[Exercise requirements]: Return each line of the entries that mentions the word "previous".

Dataset records Start Marker

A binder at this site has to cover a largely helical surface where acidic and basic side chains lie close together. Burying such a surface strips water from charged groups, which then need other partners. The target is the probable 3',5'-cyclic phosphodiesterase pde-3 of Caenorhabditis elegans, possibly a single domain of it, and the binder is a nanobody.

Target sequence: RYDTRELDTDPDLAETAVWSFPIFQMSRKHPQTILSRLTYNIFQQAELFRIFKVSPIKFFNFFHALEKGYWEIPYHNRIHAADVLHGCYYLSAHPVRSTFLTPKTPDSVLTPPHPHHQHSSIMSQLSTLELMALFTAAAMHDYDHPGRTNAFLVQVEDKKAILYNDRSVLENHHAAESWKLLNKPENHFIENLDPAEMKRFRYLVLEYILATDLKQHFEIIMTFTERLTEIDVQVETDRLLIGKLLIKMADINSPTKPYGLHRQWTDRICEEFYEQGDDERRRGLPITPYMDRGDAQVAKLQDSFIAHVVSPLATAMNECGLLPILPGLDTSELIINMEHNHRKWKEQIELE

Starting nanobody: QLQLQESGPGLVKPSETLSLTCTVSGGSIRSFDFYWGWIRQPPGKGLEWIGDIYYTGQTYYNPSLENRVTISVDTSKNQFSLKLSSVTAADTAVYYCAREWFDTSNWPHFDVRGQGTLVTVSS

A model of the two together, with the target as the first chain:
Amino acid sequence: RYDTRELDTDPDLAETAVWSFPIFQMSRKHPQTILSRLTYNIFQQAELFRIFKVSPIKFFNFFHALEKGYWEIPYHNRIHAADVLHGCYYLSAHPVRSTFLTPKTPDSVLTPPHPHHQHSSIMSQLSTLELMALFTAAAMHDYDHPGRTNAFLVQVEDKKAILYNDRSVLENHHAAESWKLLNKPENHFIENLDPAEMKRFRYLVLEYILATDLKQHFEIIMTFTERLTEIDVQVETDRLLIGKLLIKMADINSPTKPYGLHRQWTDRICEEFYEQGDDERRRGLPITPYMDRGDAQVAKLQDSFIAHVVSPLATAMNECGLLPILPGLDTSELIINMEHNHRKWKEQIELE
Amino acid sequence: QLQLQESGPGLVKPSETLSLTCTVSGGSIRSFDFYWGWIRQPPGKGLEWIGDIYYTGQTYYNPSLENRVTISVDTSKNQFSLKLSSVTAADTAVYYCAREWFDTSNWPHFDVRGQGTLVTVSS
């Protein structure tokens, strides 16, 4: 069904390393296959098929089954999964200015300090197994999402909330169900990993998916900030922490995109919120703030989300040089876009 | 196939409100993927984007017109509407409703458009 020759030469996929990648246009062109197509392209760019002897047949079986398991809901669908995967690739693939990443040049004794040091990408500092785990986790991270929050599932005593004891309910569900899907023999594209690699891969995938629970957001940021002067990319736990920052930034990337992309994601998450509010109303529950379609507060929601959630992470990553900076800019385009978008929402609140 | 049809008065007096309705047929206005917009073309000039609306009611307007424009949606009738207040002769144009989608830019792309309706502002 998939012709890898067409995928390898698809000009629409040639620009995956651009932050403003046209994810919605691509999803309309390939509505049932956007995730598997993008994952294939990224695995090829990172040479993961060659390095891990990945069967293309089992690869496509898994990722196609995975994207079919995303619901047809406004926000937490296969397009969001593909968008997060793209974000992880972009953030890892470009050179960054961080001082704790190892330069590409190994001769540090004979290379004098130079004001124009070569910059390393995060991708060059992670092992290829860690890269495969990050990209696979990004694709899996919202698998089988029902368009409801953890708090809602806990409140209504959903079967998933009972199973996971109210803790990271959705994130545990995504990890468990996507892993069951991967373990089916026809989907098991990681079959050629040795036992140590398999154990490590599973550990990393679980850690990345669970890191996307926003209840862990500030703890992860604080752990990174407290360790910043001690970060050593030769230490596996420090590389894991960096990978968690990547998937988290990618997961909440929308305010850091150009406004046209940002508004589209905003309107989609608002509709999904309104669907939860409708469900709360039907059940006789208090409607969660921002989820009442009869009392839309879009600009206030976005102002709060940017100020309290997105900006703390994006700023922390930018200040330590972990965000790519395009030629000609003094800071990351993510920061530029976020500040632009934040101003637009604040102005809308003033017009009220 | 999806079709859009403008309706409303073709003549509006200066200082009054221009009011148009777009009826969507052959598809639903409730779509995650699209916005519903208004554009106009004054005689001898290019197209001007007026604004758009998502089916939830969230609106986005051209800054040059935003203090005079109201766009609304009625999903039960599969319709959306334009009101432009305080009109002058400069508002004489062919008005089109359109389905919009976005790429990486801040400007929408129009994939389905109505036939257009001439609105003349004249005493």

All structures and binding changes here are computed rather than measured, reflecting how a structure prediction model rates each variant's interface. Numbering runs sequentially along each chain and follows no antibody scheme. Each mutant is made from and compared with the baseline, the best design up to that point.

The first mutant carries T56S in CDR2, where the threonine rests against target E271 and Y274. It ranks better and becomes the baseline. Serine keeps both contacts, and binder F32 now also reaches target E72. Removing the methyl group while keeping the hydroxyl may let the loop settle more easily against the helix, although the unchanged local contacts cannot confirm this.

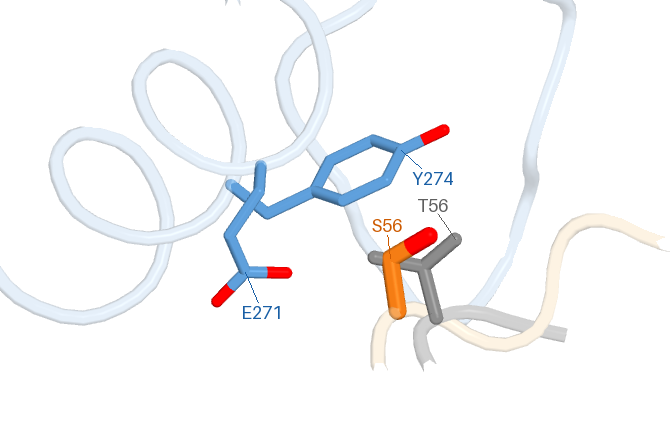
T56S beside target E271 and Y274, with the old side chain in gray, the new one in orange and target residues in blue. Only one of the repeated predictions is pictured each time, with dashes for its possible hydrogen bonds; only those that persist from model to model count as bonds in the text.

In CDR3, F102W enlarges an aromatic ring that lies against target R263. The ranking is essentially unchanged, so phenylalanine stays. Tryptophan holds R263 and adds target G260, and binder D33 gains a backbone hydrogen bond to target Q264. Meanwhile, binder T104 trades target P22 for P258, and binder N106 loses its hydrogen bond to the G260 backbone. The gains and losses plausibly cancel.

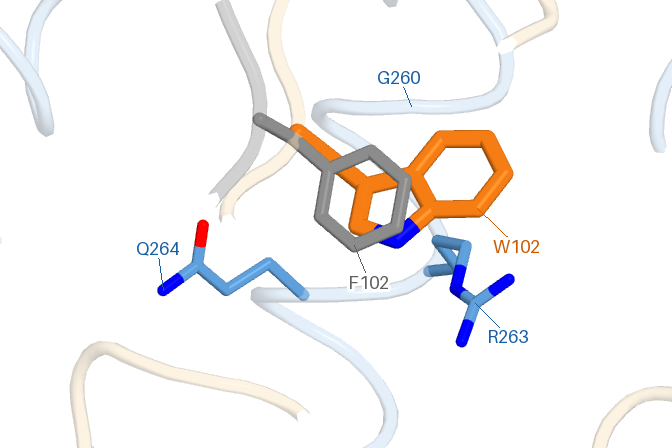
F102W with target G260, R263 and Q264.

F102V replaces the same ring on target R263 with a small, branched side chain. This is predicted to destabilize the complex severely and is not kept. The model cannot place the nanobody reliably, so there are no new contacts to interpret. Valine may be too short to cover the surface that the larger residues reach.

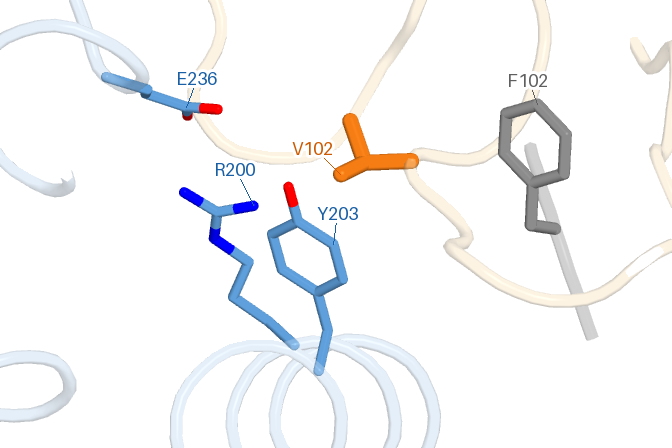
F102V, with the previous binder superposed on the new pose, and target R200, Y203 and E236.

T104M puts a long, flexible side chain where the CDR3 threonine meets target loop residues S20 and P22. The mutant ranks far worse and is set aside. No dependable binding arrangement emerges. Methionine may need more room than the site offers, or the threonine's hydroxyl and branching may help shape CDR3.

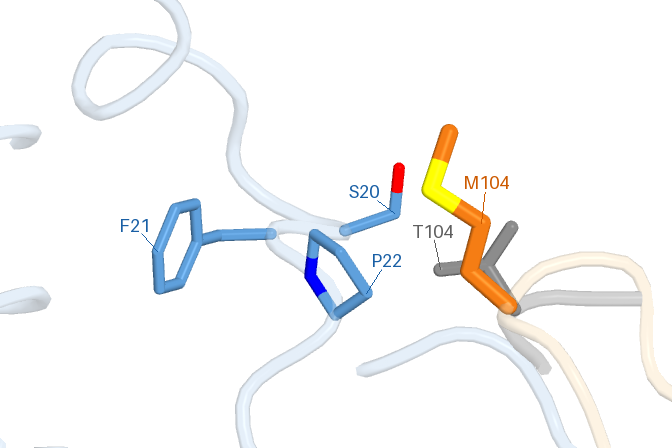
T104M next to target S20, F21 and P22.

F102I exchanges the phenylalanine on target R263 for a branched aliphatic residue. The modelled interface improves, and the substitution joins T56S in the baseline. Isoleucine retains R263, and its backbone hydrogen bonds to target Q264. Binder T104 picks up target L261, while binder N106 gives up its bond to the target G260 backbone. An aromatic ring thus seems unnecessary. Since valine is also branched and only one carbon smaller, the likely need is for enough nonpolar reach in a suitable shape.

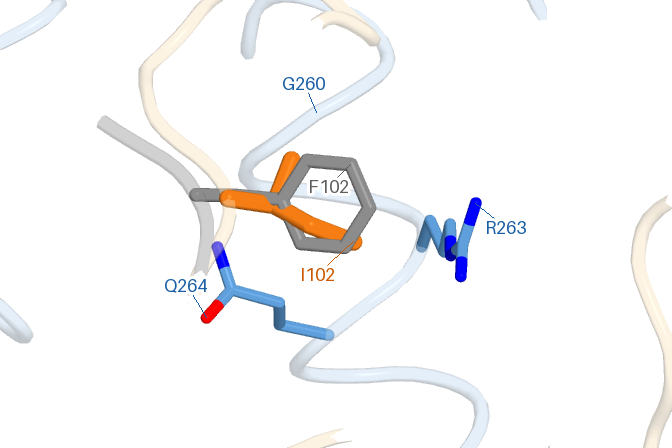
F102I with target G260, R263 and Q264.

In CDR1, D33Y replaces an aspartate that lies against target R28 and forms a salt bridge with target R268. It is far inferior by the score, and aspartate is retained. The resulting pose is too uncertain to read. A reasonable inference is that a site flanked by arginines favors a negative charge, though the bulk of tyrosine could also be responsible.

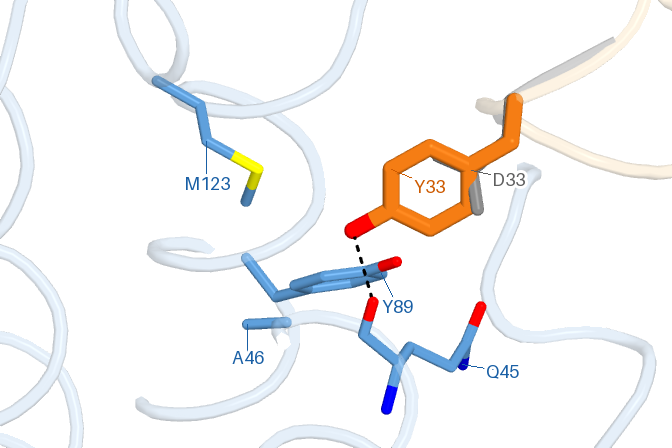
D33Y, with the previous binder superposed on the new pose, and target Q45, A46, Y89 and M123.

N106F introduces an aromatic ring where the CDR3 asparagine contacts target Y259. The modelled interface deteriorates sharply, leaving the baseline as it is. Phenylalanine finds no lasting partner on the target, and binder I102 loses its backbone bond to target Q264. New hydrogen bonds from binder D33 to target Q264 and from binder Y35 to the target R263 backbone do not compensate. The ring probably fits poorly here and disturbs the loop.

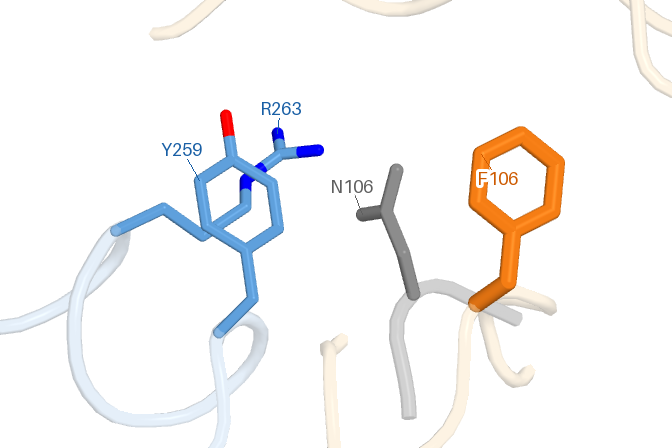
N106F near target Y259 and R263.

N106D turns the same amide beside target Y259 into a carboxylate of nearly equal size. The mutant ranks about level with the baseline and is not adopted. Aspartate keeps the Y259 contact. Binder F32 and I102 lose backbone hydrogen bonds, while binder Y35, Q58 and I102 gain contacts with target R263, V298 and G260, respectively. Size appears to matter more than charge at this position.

Dataset records End Marker

[Output for this task]:
F102V, with the previous binder superposed on the new pose, and target R200, Y203 and E236.
D33Y, with the previous binder superposed on the new pose, and target Q45, A46, Y89 and M123.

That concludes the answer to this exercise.